▶ Problem: Exact copy without images: repeat every entry as written.

==== Exercise data ====

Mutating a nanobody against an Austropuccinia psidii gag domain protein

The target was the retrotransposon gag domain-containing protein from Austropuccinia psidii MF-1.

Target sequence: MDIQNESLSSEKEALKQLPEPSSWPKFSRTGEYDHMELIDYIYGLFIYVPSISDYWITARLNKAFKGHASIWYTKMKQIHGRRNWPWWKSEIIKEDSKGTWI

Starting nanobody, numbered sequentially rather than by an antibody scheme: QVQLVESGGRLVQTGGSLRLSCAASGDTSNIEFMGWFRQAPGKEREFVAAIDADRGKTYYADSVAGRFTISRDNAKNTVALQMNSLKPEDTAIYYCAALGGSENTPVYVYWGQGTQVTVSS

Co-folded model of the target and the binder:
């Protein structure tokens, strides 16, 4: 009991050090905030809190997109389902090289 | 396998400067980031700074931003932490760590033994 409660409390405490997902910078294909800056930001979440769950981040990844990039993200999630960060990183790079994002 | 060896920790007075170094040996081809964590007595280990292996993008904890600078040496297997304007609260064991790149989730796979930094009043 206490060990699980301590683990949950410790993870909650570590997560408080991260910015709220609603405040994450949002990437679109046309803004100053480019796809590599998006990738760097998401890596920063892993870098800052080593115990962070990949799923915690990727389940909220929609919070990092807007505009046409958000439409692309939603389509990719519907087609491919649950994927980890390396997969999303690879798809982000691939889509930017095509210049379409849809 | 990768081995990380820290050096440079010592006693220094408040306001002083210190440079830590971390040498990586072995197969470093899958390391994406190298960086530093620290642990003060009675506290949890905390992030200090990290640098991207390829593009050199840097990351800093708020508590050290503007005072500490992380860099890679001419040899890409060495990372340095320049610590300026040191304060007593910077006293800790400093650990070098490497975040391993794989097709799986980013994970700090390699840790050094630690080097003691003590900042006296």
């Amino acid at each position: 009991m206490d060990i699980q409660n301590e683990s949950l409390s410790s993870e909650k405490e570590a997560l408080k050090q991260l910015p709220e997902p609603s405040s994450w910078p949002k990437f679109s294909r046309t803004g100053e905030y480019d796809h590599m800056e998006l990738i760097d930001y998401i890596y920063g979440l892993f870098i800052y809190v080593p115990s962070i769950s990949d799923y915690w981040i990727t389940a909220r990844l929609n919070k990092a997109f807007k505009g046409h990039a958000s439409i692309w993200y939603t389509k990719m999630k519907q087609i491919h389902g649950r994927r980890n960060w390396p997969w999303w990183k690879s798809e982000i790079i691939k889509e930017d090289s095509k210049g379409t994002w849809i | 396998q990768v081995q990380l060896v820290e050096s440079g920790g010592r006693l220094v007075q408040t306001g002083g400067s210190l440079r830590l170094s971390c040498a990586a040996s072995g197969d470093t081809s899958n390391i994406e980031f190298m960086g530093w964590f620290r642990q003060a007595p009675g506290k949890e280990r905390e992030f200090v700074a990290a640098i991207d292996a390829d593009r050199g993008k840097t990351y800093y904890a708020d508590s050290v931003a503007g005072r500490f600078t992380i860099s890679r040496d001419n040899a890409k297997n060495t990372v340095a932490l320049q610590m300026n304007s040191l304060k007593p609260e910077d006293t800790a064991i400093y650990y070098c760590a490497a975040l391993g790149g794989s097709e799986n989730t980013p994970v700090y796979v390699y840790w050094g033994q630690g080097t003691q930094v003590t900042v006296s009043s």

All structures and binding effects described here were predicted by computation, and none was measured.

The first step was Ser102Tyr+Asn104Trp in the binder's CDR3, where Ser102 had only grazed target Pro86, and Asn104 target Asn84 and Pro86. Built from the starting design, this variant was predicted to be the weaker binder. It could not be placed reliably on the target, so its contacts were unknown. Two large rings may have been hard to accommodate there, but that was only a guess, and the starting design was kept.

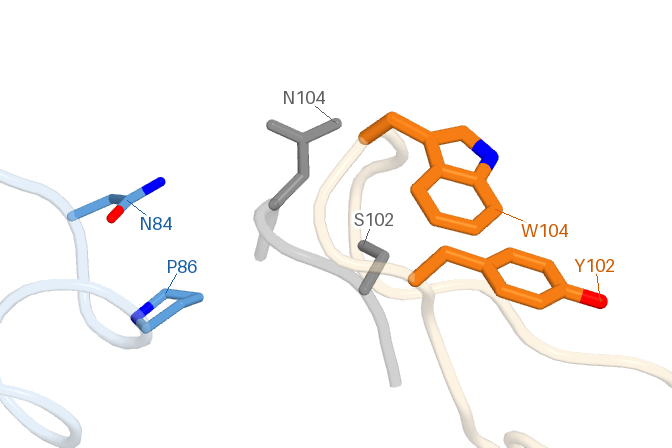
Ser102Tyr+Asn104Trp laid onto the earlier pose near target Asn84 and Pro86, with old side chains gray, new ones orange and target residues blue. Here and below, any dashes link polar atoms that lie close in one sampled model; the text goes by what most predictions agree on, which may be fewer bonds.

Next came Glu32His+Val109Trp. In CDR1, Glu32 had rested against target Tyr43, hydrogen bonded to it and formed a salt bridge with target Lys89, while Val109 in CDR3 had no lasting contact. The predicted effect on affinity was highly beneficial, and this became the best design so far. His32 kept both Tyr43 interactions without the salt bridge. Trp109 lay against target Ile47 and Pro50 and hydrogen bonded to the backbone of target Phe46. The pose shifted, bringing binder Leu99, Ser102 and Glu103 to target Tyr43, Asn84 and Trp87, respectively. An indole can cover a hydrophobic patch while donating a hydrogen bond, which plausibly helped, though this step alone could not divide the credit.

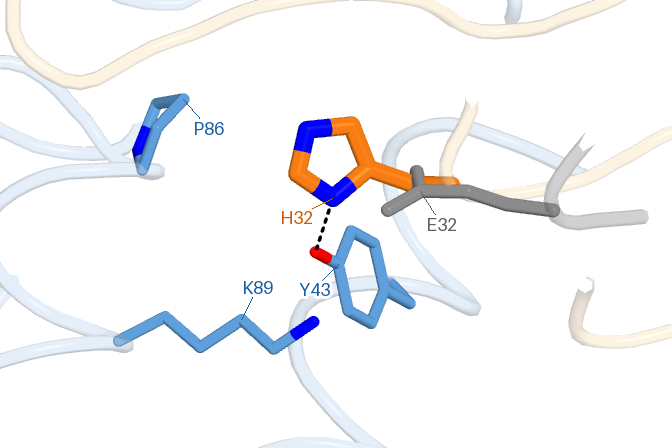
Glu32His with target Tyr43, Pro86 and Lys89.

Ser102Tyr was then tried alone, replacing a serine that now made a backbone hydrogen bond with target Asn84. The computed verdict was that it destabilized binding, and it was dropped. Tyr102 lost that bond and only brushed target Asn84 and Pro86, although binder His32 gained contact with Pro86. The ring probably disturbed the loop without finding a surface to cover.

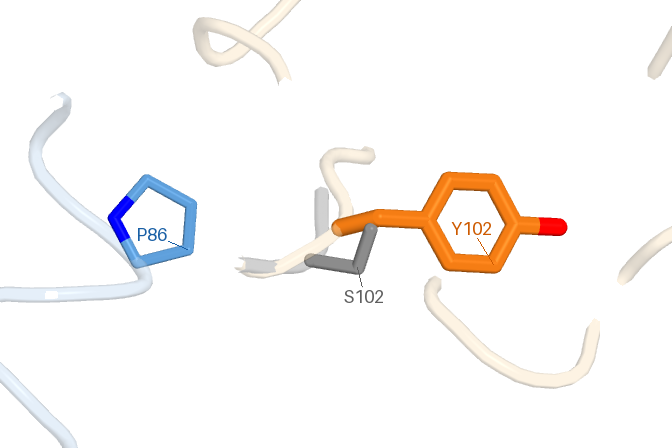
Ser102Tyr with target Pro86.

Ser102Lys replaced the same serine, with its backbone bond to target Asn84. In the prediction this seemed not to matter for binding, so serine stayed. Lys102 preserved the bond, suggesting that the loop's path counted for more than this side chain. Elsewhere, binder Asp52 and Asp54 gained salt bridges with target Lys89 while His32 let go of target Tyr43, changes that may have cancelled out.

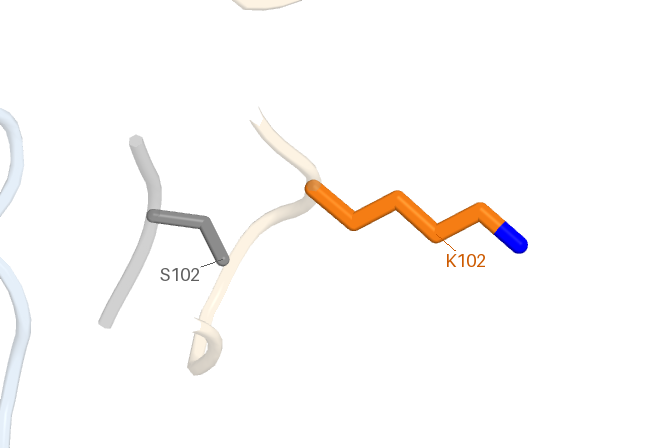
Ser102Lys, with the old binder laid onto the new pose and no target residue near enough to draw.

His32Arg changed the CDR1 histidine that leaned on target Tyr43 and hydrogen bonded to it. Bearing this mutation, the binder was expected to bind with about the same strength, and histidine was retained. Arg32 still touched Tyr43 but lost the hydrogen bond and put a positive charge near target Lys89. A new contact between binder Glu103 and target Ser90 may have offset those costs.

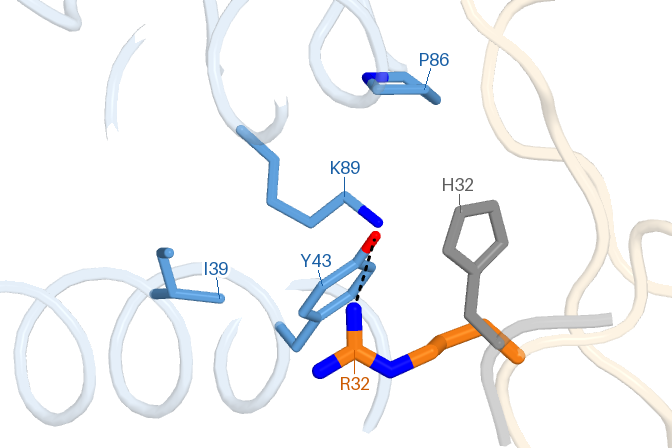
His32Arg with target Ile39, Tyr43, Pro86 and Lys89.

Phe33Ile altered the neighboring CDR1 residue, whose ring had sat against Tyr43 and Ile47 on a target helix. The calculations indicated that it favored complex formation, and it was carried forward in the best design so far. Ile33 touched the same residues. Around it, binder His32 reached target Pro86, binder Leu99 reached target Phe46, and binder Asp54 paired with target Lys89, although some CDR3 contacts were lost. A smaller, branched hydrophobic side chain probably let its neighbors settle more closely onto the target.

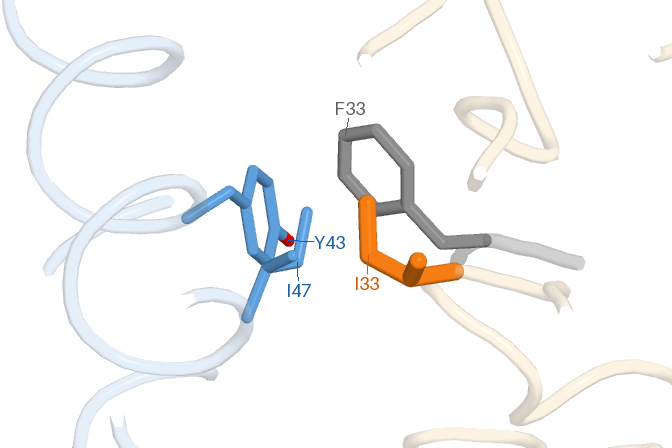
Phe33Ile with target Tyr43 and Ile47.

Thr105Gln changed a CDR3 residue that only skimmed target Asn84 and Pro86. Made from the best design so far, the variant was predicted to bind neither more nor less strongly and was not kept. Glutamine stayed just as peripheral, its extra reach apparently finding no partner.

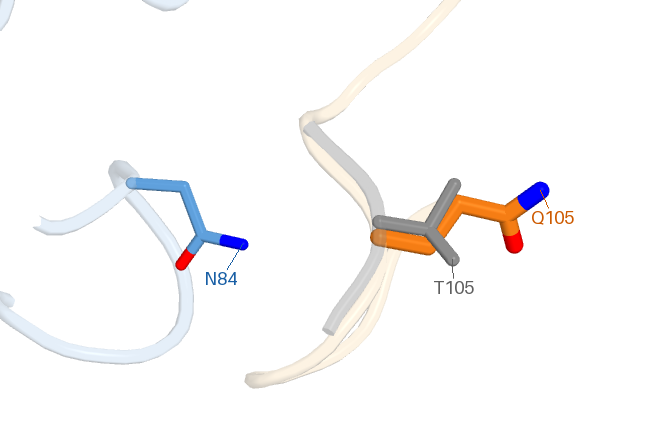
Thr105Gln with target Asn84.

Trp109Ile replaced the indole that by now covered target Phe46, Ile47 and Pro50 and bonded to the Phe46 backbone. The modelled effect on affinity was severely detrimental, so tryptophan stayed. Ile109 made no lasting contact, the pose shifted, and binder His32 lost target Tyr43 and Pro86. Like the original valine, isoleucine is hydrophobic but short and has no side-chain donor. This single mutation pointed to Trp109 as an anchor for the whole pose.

====

▶ Solution:
Mutating a nanobody against an Austropuccinia psidii gag domain protein

The target was the retrotransposon gag domain-containing protein from Austropuccinia psidii MF-1.

Target sequence: MDIQNESLSSEKEALKQLPEPSSWPKFSRTGEYDHMELIDYIYGLFIYVPSISDYWITARLNKAFKGHASIWYTKMKQIHGRRNWPWWKSEIIKEDSKGTWI

Starting nanobody, numbered sequentially rather than by an antibody scheme: QVQLVESGGRLVQTGGSLRLSCAASGDTSNIEFMGWFRQAPGKEREFVAAIDADRGKTYYADSVAGRFTISRDNAKNTVALQMNSLKPEDTAIYYCAALGGSENTPVYVYWGQGTQVTVSS

Co-folded model of the target and the binder:
């Protein structure tokens, strides 16, 4: 009991050090905030809190997109389902090289 | 396998400067980031700074931003932490760590033994 409660409390405490997902910078294909800056930001979440769950981040990844990039993200999630960060990183790079994002 | 060896920790007075170094040996081809964590007595280990292996993008904890600078040496297997304007609260064991790149989730796979930094009043 206490060990699980301590683990949950410790993870909650570590997560408080991260910015709220609603405040994450949002990437679109046309803004100053480019796809590599998006990738760097998401890596920063892993870098800052080593115990962070990949799923915690990727389940909220929609919070990092807007505009046409958000439409692309939603389509990719519907087609491919649950994927980890390396997969999303690879798809982000691939889509930017095509210049379409849809 | 990768081995990380820290050096440079010592006693220094408040306001002083210190440079830590971390040498990586072995197969470093899958390391994406190298960086530093620290642990003060009675506290949890905390992030200090990290640098991207390829593009050199840097990351800093708020508590050290503007005072500490992380860099890679001419040899890409060495990372340095320049610590300026040191304060007593910077006293800790400093650990070098490497975040391993794989097709799986980013994970700090390699840790050094630690080097003691003590900042006296």
């Amino acid at each position: 009991m206490d060990i699980q409660n301590e683990s949950l409390s410790s993870e909650k405490e570590a997560l408080k050090q991260l910015p709220e997902p609603s405040s994450w910078p949002k990437f679109s294909r046309t803004g100053e905030y480019d796809h590599m800056e998006l990738i760097d930001y998401i890596y920063g979440l892993f870098i800052y809190v080593p115990s962070i769950s990949d799923y915690w981040i990727t389940a909220r990844l929609n919070k990092a997109f807007k505009g046409h990039a958000s439409i692309w993200y939603t389509k990719m999630k519907q087609i491919h389902g649950r994927r980890n960060w390396p997969w999303w990183k690879s798809e982000i790079i691939k889509e930017d090289s095509k210049g379409t994002w849809i | 396998q990768v081995q990380l060896v820290e050096s440079g920790g010592r006693l220094v007075q408040t306001g002083g400067s210190l440079r830590l170094s971390c040498a990586a040996s072995g197969d470093t081809s899958n390391i994406e980031f190298m960086g530093w964590f620290r642990q003060a007595p009675g506290k949890e280990r905390e992030f200090v700074a990290a640098i991207d292996a390829d593009r050199g993008k840097t990351y800093y904890a708020d508590s050290v931003a503007g005072r500490f600078t992380i860099s890679r040496d001419n040899a890409k297997n060495t990372v340095a932490l320049q610590m300026n304007s040191l304060k007593p609260e910077d006293t800790a064991i400093y650990y070098c760590a490497a975040l391993g790149g794989s097709e799986n989730t980013p994970v700090y796979v390699y840790w050094g033994q630690g080097t003691q930094v003590t900042v006296s009043s």

All structures and binding effects described here were predicted by computation, and none was measured.

The first step was Ser102Tyr+Asn104Trp in the binder's CDR3, where Ser102 had only grazed target Pro86, and Asn104 target Asn84 and Pro86. Built from the starting design, this variant was predicted to be the weaker binder. It could not be placed reliably on the target, so its contacts were unknown. Two large rings may have been hard to accommodate there, but that was only a guess, and the starting design was kept.

Ser102Tyr+Asn104Trp laid onto the earlier pose near target Asn84 and Pro86, with old side chains gray, new ones orange and target residues blue. Here and below, any dashes link polar atoms that lie close in one sampled model; the text goes by what most predictions agree on, which may be fewer bonds.

Next came Glu32His+Val109Trp. In CDR1, Glu32 had rested against target Tyr43, hydrogen bonded to it and formed a salt bridge with target Lys89, while Val109 in CDR3 had no lasting contact. The predicted effect on affinity was highly beneficial, and this became the best design so far. His32 kept both Tyr43 interactions without the salt bridge. Trp109 lay against target Ile47 and Pro50 and hydrogen bonded to the backbone of target Phe46. The pose shifted, bringing binder Leu99, Ser102 and Glu103 to target Tyr43, Asn84 and Trp87, respectively. An indole can cover a hydrophobic patch while donating a hydrogen bond, which plausibly helped, though this step alone could not divide the credit.

Glu32His with target Tyr43, Pro86 and Lys89.

Ser102Tyr was then tried alone, replacing a serine that now made a backbone hydrogen bond with target Asn84. The computed verdict was that it destabilized binding, and it was dropped. Tyr102 lost that bond and only brushed target Asn84 and Pro86, although binder His32 gained contact with Pro86. The ring probably disturbed the loop without finding a surface to cover.

Ser102Tyr with target Pro86.

Ser102Lys replaced the same serine, with its backbone bond to target Asn84. In the prediction this seemed not to matter for binding, so serine stayed. Lys102 preserved the bond, suggesting that the loop's path counted for more than this side chain. Elsewhere, binder Asp52 and Asp54 gained salt bridges with target Lys89 while His32 let go of target Tyr43, changes that may have cancelled out.

Ser102Lys, with the old binder laid onto the new pose and no target residue near enough to draw.

His32Arg changed the CDR1 histidine that leaned on target Tyr43 and hydrogen bonded to it. Bearing this mutation, the binder was expected to bind with about the same strength, and histidine was retained. Arg32 still touched Tyr43 but lost the hydrogen bond and put a positive charge near target Lys89. A new contact between binder Glu103 and target Ser90 may have offset those costs.

His32Arg with target Ile39, Tyr43, Pro86 and Lys89.

Phe33Ile altered the neighboring CDR1 residue, whose ring had sat against Tyr43 and Ile47 on a target helix. The calculations indicated that it favored complex formation, and it was carried forward in the best design so far. Ile33 touched the same residues. Around it, binder His32 reached target Pro86, binder Leu99 reached target Phe46, and binder Asp54 paired with target Lys89, although some CDR3 contacts were lost. A smaller, branched hydrophobic side chain probably let its neighbors settle more closely onto the target.

Phe33Ile with target Tyr43 and Ile47.

Thr105Gln changed a CDR3 residue that only skimmed target Asn84 and Pro86. Made from the best design so far, the variant was predicted to bind neither more nor less strongly and was not kept. Glutamine stayed just as peripheral, its extra reach apparently finding no partner.

Thr105Gln with target Asn84.

Trp109Ile replaced the indole that by now covered target Phe46, Ile47 and Pro50 and bonded to the Phe46 backbone. The modelled effect on affinity was severely detrimental, so tryptophan stayed. Ile109 made no lasting contact, the pose shifted, and binder His32 lost target Tyr43 and Pro86. Like the original valine, isoleucine is hydrophobic but short and has no side-chain donor. This single mutation pointed to Trp109 as an anchor for the whole pose.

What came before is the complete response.